» ACTION ITEM
What you return should be each line of the data containing the string "MRQKRPIPAKTADKKKLGFPVPVRAWLRDEQYAGVVRKAFNTPAAEQFFRTKELNAMLDQHISGKRDNWRQIWCIFMFLVWYDEYFVKR".

Data excerpts
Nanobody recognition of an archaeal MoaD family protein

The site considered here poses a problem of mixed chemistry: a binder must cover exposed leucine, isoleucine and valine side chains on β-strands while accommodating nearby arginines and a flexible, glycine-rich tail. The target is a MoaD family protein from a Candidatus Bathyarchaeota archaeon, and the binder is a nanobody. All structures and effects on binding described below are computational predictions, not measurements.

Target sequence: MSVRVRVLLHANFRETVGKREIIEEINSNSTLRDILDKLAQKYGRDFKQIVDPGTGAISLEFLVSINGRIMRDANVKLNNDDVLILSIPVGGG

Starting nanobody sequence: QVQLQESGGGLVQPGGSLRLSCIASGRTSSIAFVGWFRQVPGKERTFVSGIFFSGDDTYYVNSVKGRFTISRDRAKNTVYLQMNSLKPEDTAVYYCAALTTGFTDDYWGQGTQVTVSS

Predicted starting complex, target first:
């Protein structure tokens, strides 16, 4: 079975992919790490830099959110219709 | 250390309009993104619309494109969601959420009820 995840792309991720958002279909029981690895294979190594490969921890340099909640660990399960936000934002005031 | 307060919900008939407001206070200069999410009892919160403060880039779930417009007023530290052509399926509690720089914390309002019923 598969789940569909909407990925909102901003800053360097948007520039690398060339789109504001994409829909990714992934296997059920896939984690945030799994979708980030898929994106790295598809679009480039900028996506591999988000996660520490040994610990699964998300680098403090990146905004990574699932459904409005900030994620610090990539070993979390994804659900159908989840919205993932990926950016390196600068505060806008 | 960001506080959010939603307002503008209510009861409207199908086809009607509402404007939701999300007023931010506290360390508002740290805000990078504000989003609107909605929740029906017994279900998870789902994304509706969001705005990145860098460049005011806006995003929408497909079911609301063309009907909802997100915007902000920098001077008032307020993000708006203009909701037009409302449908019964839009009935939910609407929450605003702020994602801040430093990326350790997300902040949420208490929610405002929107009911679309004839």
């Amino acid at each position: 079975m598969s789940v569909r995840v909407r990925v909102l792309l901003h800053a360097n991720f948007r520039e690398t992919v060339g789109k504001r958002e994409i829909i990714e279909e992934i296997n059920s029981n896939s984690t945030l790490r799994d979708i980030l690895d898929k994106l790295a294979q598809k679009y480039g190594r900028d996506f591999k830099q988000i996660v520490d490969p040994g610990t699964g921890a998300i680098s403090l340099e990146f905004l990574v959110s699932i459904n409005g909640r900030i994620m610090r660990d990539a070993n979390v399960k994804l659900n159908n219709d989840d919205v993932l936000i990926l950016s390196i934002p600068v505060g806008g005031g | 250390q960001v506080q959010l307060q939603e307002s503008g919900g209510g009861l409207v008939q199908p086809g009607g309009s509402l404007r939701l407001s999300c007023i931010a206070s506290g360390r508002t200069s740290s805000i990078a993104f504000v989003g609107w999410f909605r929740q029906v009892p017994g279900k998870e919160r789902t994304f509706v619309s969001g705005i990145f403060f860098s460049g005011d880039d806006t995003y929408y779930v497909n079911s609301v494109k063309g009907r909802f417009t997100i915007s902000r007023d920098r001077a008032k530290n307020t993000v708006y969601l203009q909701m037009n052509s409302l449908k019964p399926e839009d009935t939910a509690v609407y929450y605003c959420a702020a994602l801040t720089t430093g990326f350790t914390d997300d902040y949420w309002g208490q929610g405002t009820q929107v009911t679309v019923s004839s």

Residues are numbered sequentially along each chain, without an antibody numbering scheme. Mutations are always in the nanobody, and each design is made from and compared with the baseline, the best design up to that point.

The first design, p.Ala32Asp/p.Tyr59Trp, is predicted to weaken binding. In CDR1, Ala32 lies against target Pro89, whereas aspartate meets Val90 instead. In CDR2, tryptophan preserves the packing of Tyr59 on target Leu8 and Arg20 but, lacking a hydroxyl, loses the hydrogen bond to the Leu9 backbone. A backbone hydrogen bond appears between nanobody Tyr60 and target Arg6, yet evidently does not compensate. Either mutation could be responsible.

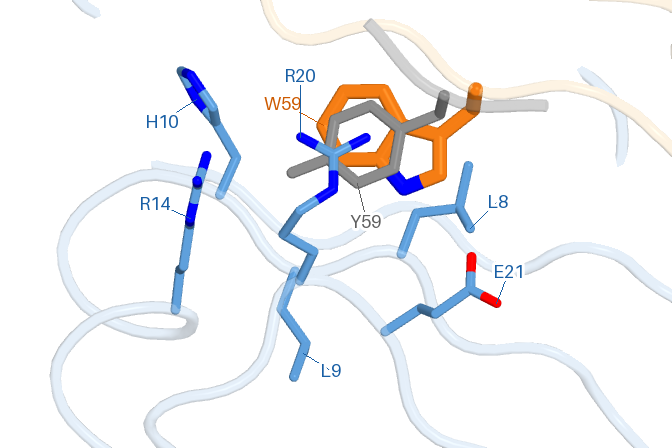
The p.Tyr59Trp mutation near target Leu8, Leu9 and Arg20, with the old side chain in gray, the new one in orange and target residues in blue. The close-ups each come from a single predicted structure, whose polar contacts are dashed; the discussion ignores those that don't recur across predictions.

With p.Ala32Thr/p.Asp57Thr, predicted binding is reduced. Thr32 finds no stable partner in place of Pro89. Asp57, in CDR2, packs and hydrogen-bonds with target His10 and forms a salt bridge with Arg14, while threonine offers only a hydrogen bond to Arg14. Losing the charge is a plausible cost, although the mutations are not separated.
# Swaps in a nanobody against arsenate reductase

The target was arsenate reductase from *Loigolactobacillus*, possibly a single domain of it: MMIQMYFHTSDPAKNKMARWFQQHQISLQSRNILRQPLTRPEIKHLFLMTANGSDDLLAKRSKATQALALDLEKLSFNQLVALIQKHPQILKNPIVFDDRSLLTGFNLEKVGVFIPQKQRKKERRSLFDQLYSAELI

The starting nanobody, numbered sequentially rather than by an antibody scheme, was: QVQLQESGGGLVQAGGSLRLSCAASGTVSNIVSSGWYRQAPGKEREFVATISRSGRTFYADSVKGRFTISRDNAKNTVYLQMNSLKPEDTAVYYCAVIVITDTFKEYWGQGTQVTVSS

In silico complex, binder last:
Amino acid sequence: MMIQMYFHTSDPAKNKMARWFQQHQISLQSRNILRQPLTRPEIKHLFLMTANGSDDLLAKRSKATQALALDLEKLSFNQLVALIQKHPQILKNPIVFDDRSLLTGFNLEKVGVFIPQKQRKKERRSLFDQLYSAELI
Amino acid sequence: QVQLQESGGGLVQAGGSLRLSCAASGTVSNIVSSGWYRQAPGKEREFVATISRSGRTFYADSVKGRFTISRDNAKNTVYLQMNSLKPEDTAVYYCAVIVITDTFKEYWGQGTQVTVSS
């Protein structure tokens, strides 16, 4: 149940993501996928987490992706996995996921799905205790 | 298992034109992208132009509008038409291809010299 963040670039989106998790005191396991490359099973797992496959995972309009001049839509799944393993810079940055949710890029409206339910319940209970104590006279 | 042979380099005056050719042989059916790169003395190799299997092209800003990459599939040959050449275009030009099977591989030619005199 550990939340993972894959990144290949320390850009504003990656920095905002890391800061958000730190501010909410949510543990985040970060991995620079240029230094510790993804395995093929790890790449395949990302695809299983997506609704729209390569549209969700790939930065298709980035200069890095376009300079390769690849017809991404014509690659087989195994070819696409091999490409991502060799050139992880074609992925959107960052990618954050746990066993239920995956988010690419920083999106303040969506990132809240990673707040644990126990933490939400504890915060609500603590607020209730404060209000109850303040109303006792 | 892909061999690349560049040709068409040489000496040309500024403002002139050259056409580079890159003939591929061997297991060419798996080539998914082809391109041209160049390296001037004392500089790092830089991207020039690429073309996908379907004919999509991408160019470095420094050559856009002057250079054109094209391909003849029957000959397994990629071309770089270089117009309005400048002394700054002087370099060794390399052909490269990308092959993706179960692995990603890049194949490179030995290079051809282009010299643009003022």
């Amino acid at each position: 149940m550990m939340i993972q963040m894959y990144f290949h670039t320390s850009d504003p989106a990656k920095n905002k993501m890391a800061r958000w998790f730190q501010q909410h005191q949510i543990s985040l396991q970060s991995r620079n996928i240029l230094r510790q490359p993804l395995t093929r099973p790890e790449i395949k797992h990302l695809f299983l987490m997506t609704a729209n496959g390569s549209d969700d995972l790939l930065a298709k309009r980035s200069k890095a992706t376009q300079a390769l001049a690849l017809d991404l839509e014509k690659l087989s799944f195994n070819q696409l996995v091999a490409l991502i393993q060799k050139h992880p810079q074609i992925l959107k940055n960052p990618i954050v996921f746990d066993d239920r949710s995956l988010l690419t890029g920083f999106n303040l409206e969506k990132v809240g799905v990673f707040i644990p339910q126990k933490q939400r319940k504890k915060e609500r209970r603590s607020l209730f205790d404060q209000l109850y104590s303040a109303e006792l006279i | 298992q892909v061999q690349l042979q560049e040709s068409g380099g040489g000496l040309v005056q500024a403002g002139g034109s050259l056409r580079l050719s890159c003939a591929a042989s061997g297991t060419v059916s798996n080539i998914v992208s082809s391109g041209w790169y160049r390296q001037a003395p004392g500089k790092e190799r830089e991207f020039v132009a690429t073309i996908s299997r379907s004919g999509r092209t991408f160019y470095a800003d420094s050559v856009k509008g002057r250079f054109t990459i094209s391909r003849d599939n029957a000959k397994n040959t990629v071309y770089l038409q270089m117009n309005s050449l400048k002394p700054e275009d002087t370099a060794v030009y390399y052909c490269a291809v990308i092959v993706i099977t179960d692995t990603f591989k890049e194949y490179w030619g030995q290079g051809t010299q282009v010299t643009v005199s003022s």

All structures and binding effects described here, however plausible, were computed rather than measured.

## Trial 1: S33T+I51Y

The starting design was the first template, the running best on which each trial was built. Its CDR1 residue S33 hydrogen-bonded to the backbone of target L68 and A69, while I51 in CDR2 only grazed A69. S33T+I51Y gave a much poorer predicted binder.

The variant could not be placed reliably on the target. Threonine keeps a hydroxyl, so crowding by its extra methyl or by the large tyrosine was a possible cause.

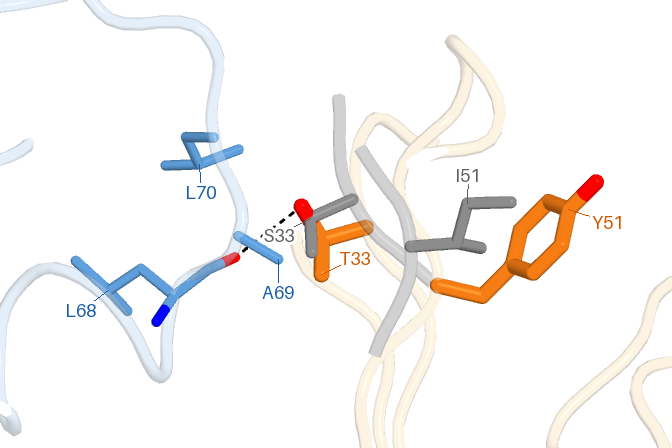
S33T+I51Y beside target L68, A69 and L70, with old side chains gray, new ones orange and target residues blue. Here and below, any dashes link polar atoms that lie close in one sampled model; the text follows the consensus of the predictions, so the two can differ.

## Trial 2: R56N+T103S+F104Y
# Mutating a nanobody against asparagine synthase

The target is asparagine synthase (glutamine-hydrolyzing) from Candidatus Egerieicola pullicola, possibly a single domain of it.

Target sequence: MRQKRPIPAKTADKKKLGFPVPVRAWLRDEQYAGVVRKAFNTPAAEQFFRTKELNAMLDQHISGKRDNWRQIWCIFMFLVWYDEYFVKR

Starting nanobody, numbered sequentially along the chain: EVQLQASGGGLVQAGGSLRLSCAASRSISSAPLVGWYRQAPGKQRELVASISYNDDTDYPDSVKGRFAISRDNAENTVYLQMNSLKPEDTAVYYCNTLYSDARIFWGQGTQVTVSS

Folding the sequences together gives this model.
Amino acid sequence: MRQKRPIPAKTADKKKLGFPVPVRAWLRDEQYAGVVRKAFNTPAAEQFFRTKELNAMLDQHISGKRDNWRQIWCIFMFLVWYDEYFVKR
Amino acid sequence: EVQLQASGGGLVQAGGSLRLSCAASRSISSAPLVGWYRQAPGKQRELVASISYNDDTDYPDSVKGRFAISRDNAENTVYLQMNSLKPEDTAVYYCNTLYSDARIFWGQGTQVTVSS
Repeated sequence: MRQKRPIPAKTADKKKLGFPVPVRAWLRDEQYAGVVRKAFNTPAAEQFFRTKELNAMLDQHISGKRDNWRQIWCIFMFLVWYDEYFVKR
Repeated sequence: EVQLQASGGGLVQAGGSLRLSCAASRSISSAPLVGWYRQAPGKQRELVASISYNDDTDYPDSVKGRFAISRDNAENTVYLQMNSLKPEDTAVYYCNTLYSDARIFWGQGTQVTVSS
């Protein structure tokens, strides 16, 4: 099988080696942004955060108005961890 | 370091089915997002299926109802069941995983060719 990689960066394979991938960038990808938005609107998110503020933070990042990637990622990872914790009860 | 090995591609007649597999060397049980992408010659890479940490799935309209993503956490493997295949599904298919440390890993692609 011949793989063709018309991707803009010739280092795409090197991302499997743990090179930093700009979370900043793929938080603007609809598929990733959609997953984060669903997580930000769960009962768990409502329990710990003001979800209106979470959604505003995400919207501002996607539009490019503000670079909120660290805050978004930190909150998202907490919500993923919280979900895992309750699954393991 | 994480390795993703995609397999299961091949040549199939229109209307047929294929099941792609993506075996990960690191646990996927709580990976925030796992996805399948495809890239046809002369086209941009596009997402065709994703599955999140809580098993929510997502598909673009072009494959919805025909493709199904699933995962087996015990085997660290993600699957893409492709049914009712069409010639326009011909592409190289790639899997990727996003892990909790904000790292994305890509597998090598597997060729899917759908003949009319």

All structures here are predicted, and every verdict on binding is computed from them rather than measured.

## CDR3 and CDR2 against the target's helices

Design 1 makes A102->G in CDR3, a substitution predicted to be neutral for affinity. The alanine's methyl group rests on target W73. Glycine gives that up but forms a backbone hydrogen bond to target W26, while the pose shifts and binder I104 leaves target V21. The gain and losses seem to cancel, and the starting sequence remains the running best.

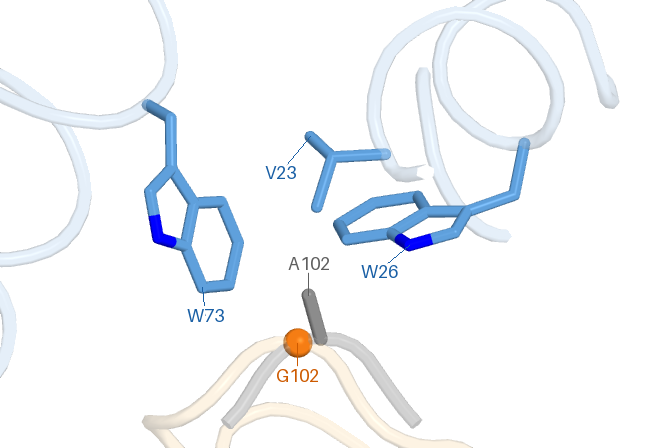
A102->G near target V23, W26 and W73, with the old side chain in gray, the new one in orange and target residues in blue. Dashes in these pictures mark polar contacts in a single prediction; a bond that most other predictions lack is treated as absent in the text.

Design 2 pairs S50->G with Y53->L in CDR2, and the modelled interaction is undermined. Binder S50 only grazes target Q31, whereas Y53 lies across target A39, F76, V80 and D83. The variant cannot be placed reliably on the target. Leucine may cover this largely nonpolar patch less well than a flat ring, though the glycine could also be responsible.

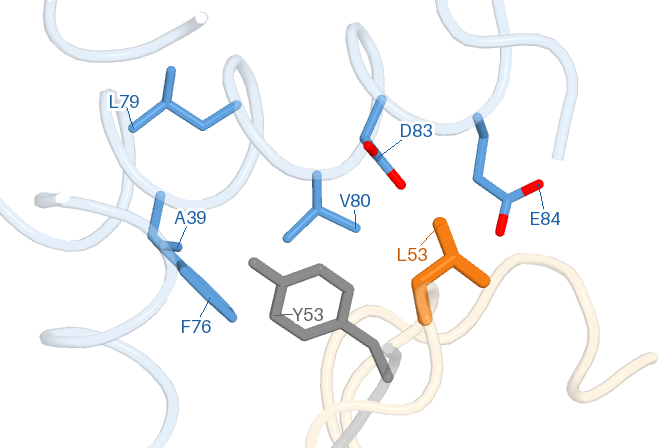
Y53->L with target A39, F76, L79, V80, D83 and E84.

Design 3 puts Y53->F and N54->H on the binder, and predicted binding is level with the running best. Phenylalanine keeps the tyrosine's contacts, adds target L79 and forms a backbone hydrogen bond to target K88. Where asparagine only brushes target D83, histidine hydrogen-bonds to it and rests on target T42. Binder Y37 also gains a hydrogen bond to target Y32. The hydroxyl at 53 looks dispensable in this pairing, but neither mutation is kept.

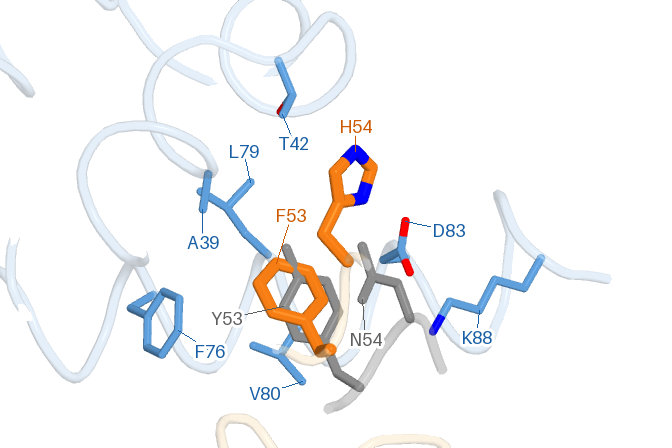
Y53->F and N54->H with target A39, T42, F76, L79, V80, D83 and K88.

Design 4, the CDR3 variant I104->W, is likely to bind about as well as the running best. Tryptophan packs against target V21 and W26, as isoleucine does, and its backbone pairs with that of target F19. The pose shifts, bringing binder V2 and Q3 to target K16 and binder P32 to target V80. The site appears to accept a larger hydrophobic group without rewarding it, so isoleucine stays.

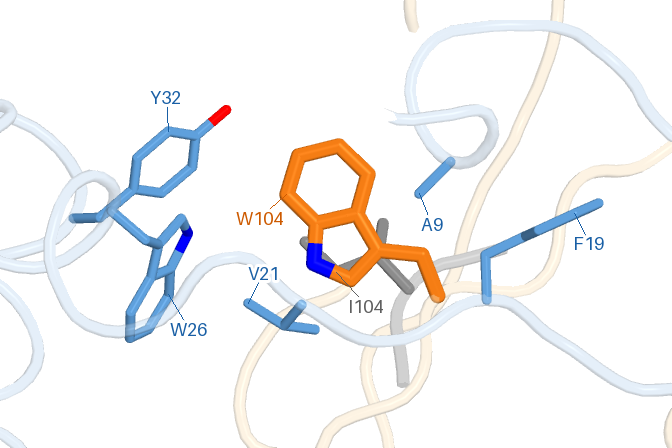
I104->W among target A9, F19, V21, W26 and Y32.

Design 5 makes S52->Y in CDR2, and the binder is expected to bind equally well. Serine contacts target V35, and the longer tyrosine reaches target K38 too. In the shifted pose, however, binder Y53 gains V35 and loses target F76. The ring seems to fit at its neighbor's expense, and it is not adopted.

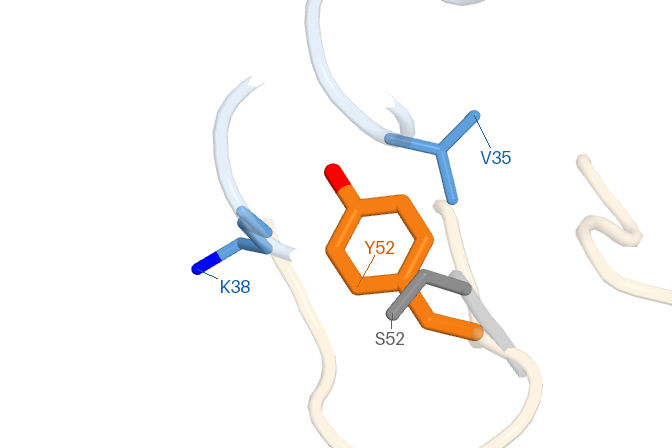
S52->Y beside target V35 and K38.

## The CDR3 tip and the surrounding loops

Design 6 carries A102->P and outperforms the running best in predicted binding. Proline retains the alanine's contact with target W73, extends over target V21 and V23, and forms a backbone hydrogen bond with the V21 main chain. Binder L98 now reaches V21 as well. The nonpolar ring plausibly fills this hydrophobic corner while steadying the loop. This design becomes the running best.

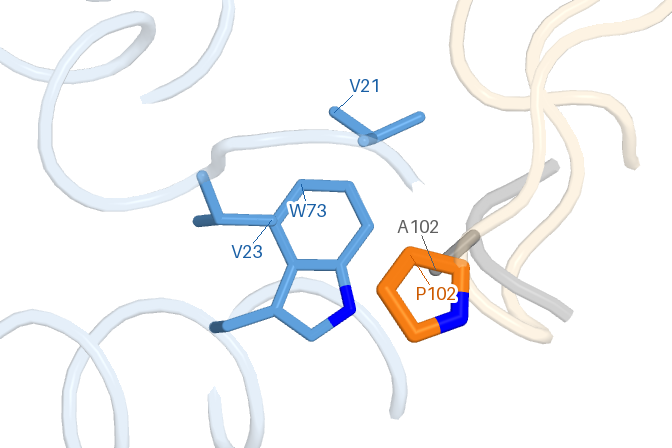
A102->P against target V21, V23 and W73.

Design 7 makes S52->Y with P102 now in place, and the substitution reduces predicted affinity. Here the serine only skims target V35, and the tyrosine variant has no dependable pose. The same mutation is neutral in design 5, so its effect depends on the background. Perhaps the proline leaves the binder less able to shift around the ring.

» RESULT
Target sequence: MRQKRPIPAKTADKKKLGFPVPVRAWLRDEQYAGVVRKAFNTPAAEQFFRTKELNAMLDQHISGKRDNWRQIWCIFMFLVWYDEYFVKR
Amino acid sequence: MRQKRPIPAKTADKKKLGFPVPVRAWLRDEQYAGVVRKAFNTPAAEQFFRTKELNAMLDQHISGKRDNWRQIWCIFMFLVWYDEYFVKR
Repeated sequence: MRQKRPIPAKTADKKKLGFPVPVRAWLRDEQYAGVVRKAFNTPAAEQFFRTKELNAMLDQHISGKRDNWRQIWCIFMFLVWYDEYFVKR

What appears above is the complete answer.